Летальность при развитии шока достигает 64,5 %

2.2.3 Токсическая коагулопатия

Гемолиз является одним из наиболее характерных признаков отравления уксусной эссенцией и проявляется изменением окраски мочи, которая приобретает красный, коричневый или вишневый цвет в зависимости от уровня гемоглобинурии. Содержание свободного гемоглобина в крови при легкой степени гемолиза составляет до 5 г/л, при средней тяжести -- 5--10 г/л, при тяжелой степени -- свыше 10 г/л. Свободный гемоглобин в моче появляется при содержании его в плазме свыше 1,0--1,5 г/л.

Во всех случаях отравление уксусной эссенцией сопровождается значительными изменениями коагулирующей активности крови.
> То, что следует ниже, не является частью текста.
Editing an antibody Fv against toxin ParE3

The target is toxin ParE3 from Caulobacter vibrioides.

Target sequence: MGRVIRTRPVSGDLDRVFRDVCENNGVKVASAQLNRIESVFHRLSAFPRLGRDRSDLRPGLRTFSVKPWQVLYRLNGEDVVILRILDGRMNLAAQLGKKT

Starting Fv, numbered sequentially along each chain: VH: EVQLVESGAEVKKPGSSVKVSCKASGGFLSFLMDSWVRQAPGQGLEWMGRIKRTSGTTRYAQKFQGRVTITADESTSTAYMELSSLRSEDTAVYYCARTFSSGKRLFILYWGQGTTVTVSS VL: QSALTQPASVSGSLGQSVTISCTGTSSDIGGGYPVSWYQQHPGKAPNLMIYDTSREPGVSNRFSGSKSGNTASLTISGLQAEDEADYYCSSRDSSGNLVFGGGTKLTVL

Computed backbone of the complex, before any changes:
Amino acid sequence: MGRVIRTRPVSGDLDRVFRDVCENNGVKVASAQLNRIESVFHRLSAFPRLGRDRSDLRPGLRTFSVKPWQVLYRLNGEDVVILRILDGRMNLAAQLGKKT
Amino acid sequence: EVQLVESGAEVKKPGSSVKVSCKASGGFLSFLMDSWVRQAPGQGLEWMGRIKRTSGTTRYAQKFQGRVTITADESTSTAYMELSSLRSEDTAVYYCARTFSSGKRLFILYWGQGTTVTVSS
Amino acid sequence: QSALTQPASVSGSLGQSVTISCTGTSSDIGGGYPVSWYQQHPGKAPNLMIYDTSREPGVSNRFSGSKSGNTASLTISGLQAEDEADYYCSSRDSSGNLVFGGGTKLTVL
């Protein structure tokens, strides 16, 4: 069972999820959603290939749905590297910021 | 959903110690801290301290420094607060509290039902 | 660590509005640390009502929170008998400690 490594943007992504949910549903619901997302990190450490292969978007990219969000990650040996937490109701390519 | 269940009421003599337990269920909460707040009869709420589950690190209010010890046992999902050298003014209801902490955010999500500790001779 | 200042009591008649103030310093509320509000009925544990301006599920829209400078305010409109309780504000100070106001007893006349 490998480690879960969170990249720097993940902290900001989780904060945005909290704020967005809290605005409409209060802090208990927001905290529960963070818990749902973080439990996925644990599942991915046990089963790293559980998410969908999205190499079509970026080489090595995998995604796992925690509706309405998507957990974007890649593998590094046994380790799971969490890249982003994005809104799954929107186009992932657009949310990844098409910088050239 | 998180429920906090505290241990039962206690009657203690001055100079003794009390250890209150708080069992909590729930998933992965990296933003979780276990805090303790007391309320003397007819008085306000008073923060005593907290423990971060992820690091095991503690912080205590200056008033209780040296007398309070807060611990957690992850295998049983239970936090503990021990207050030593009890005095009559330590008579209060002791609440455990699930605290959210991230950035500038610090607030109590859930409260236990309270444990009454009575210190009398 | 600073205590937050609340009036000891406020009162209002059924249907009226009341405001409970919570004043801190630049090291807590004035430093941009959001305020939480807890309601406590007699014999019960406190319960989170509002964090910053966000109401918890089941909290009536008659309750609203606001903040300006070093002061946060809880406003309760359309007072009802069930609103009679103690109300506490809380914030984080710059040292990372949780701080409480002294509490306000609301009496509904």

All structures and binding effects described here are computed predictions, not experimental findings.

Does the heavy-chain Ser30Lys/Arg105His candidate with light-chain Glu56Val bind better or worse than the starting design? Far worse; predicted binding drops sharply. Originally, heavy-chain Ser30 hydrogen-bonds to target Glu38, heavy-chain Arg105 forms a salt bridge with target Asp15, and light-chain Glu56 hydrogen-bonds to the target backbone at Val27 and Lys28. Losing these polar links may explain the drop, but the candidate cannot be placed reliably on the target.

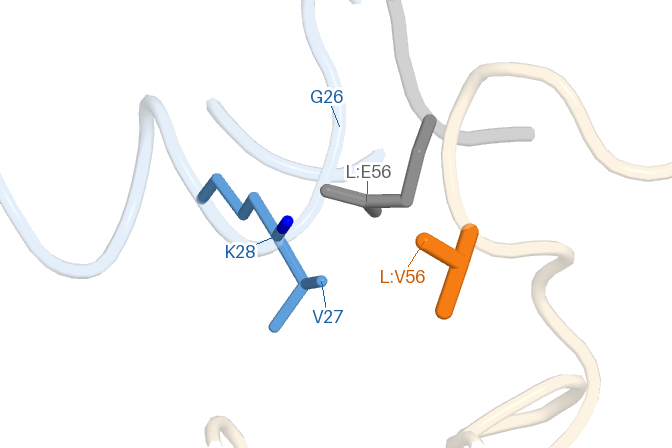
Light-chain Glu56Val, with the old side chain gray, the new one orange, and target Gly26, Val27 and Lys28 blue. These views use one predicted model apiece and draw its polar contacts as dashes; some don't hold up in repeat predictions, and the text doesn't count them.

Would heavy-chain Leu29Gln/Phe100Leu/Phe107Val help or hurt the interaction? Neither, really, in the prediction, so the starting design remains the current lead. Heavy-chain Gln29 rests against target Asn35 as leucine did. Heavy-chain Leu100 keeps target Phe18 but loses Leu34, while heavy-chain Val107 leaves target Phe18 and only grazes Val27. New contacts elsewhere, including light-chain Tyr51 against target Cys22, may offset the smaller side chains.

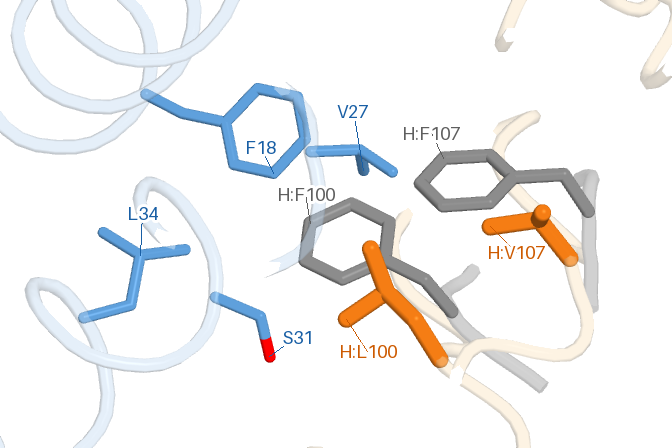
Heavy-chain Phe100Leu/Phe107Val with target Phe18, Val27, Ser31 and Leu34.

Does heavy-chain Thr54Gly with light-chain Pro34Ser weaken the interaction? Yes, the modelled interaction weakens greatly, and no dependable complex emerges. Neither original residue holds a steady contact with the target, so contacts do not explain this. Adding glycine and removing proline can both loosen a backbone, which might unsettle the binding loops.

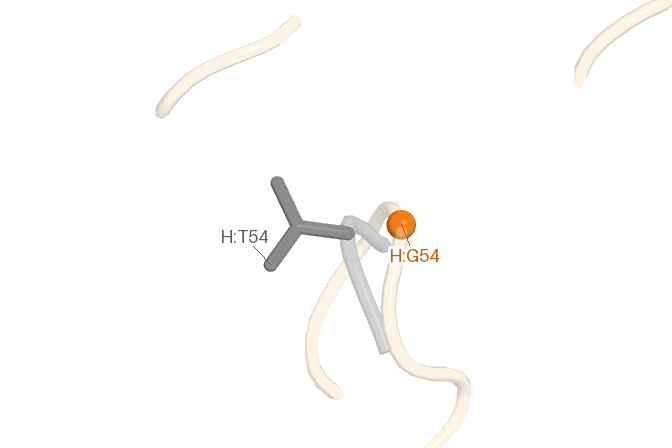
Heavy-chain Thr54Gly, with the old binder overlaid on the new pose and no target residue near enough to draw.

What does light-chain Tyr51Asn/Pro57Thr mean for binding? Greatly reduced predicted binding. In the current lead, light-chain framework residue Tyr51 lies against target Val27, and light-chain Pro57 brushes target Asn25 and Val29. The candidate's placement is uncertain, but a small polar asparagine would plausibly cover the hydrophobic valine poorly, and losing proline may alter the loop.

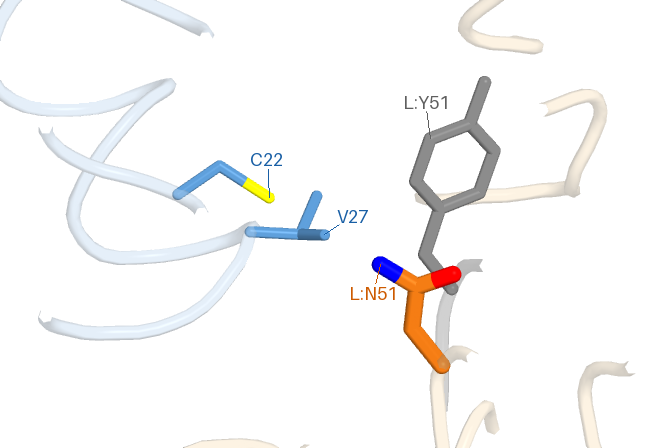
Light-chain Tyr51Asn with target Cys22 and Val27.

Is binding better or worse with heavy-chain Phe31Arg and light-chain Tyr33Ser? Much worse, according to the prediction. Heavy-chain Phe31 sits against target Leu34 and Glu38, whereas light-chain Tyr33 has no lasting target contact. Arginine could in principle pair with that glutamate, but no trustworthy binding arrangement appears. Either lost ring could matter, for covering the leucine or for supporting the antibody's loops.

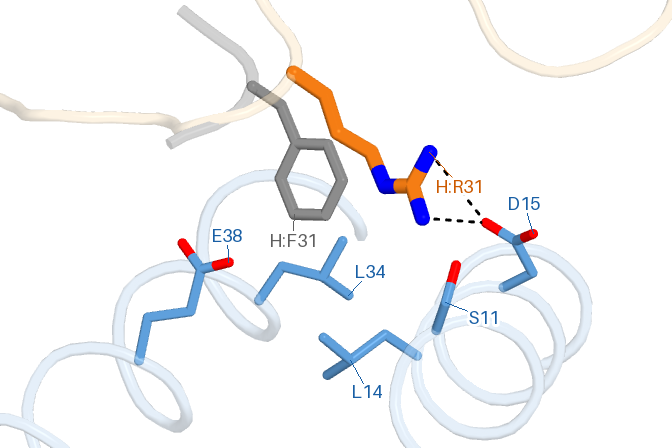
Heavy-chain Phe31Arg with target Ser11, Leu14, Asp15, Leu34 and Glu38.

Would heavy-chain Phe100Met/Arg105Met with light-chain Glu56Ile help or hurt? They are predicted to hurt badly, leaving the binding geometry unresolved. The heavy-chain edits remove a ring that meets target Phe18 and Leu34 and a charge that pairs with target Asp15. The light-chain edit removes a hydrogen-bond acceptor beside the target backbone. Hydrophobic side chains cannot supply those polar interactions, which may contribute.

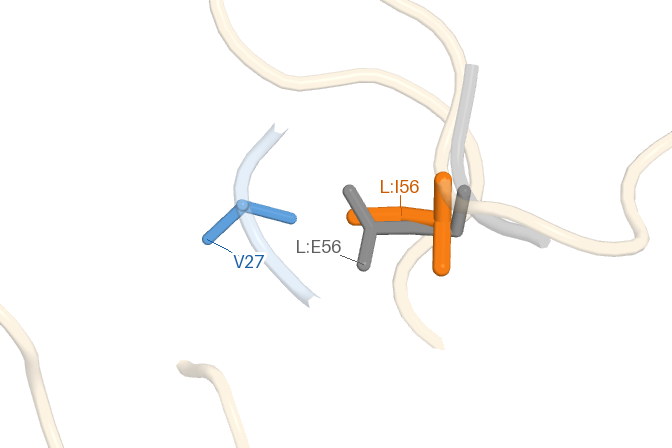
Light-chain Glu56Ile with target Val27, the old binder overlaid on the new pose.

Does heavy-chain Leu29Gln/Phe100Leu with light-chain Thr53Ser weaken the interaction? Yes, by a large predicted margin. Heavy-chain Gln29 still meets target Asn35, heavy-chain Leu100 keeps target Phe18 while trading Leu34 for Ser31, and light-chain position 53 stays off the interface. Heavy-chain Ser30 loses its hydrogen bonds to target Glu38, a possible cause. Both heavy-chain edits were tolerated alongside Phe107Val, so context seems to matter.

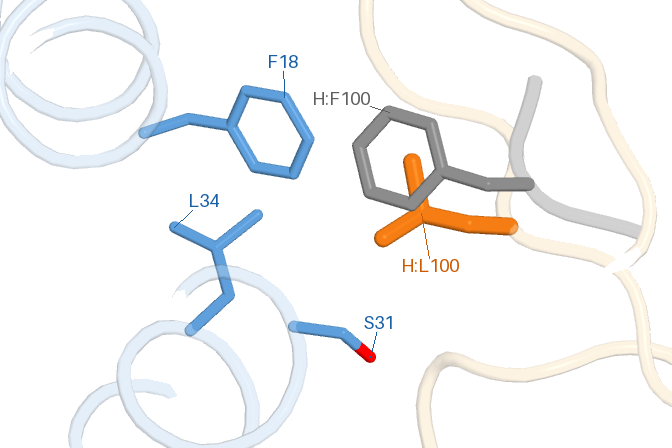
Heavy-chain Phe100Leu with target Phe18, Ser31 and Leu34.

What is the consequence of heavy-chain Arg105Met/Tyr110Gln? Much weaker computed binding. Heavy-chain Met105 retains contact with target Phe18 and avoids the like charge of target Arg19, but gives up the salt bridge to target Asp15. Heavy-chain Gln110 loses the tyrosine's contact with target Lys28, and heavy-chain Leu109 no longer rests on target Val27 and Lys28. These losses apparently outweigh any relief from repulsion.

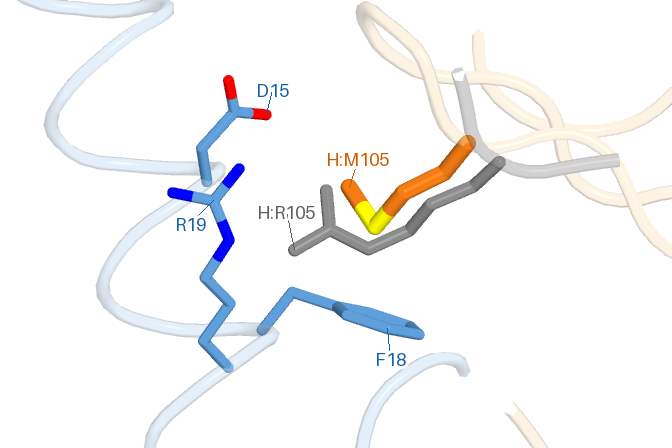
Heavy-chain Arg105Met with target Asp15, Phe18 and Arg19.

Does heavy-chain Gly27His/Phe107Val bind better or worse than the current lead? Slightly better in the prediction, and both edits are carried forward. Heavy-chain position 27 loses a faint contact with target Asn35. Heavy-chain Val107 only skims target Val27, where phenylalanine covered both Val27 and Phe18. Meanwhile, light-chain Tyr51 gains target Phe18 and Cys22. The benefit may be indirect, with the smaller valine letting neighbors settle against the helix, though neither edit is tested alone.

При отравлении легкой и средней степень в 1--2-е сутки отмечается тенденция к гиперкоагуляции; повышение толерантности плазмы к гепарину, фибриногена, укорочение общей длительности коагуляции на тромбоэластограмме.
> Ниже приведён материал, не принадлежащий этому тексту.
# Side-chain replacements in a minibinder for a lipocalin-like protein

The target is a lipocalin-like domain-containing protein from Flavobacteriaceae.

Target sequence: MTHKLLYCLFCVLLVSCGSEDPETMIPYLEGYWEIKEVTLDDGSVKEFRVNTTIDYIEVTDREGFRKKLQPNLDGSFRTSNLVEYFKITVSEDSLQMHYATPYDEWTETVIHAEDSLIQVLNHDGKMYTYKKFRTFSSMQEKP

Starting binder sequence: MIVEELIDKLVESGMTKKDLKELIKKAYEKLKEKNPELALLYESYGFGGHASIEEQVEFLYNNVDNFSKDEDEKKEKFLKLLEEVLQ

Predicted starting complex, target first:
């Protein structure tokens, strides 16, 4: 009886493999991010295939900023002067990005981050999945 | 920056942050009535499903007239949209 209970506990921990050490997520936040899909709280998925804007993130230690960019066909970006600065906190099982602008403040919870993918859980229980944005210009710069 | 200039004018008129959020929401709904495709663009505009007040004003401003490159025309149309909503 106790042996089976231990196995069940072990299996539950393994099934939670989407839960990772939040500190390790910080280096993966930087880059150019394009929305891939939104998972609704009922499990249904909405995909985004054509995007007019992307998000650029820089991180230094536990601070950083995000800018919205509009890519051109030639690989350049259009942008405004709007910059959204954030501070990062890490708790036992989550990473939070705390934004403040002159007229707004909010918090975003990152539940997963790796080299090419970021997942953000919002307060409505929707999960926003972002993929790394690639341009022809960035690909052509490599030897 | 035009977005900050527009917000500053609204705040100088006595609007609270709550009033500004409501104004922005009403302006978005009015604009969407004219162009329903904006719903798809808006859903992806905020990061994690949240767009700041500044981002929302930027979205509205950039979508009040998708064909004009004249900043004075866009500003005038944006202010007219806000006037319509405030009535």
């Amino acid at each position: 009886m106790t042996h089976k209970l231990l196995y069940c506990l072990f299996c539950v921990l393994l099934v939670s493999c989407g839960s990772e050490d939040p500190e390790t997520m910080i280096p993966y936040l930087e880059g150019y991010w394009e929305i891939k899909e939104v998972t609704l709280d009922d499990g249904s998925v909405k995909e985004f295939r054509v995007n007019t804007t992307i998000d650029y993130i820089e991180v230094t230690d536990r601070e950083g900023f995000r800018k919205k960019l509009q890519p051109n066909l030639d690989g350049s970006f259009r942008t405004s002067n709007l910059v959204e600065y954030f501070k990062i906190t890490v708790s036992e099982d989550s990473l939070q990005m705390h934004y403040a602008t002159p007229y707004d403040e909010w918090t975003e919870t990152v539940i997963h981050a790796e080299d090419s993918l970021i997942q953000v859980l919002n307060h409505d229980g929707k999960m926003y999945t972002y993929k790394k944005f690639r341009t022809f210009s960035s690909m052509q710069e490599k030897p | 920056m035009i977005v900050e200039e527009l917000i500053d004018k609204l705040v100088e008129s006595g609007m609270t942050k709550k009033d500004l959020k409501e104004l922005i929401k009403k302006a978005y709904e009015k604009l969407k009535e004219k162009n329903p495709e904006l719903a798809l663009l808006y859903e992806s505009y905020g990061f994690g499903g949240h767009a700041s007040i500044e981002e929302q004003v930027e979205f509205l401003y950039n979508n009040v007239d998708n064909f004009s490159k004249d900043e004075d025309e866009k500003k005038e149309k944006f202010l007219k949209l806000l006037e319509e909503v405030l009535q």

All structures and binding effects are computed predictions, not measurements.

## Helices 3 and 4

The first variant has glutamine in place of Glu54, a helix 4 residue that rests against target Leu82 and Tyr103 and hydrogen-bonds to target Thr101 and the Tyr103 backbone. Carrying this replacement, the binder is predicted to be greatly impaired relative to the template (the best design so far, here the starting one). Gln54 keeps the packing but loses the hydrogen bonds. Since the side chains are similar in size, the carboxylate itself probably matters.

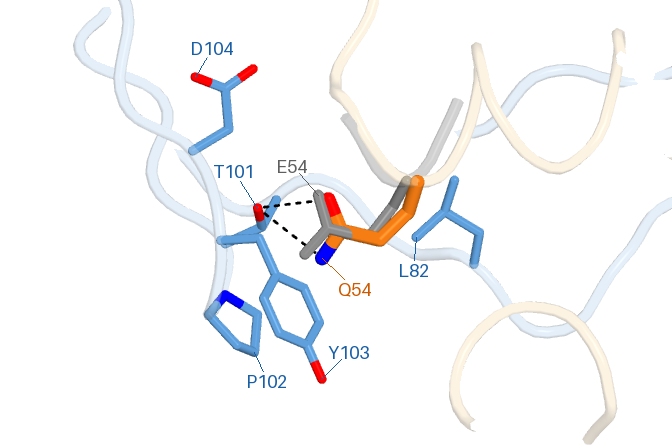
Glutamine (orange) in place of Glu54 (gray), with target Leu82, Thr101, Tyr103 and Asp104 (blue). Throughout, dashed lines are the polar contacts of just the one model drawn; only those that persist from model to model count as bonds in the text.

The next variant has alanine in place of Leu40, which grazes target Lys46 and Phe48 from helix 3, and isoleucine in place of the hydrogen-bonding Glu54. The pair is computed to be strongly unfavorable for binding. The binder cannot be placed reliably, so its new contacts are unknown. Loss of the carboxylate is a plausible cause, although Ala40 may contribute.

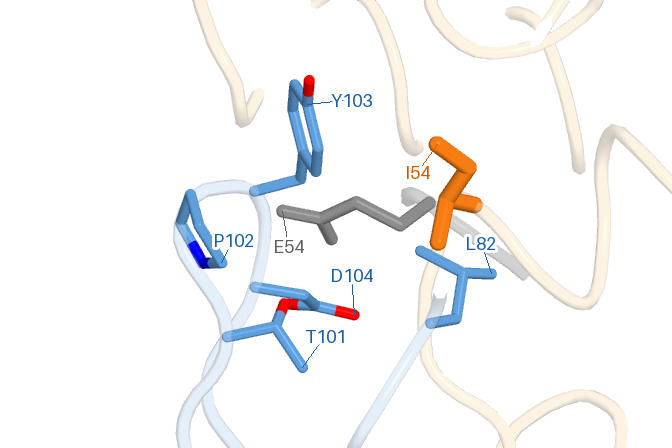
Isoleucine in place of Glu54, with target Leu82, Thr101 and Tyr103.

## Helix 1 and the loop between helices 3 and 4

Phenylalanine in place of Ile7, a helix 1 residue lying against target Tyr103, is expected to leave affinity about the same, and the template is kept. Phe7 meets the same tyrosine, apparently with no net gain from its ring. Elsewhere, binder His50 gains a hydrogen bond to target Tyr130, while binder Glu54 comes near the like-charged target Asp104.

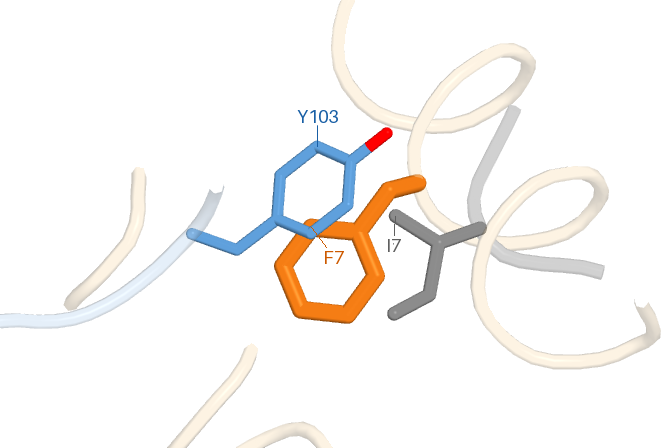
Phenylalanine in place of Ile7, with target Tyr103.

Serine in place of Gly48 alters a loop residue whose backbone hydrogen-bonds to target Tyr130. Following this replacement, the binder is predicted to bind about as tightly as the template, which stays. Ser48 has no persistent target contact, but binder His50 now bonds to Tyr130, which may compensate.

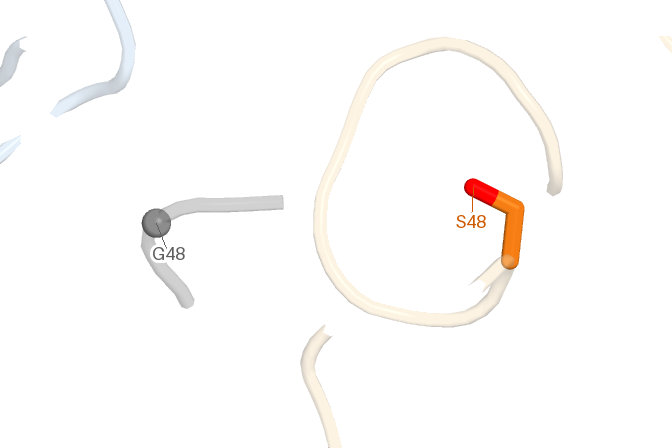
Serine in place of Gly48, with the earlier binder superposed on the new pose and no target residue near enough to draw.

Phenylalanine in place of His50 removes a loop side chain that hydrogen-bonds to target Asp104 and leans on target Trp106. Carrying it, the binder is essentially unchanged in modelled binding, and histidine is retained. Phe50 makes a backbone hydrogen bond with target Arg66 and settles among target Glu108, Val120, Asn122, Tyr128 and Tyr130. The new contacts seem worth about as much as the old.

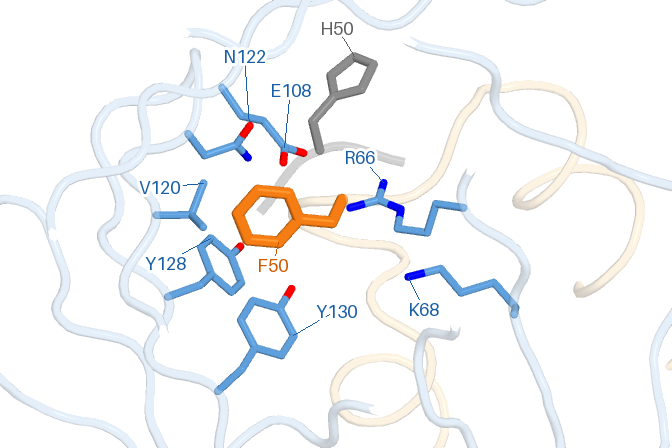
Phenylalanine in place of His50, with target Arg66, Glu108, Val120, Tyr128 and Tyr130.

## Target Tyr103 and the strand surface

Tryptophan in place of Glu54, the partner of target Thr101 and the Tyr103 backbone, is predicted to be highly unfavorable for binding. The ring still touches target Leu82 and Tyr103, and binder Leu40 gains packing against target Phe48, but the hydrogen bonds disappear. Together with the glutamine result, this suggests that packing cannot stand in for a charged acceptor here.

Для больных с тяжелым отравлением характерны явления гипокоагуляции: повышение толерантности плазмы к гепарину, увеличение времени рекальцификации, снижение концентрации фибриногена, повышение содержания свободного гепарина и фибринолитической активности, увеличение тромбинового показателя, снижение максимальной амплитуды тромбоэластограммы.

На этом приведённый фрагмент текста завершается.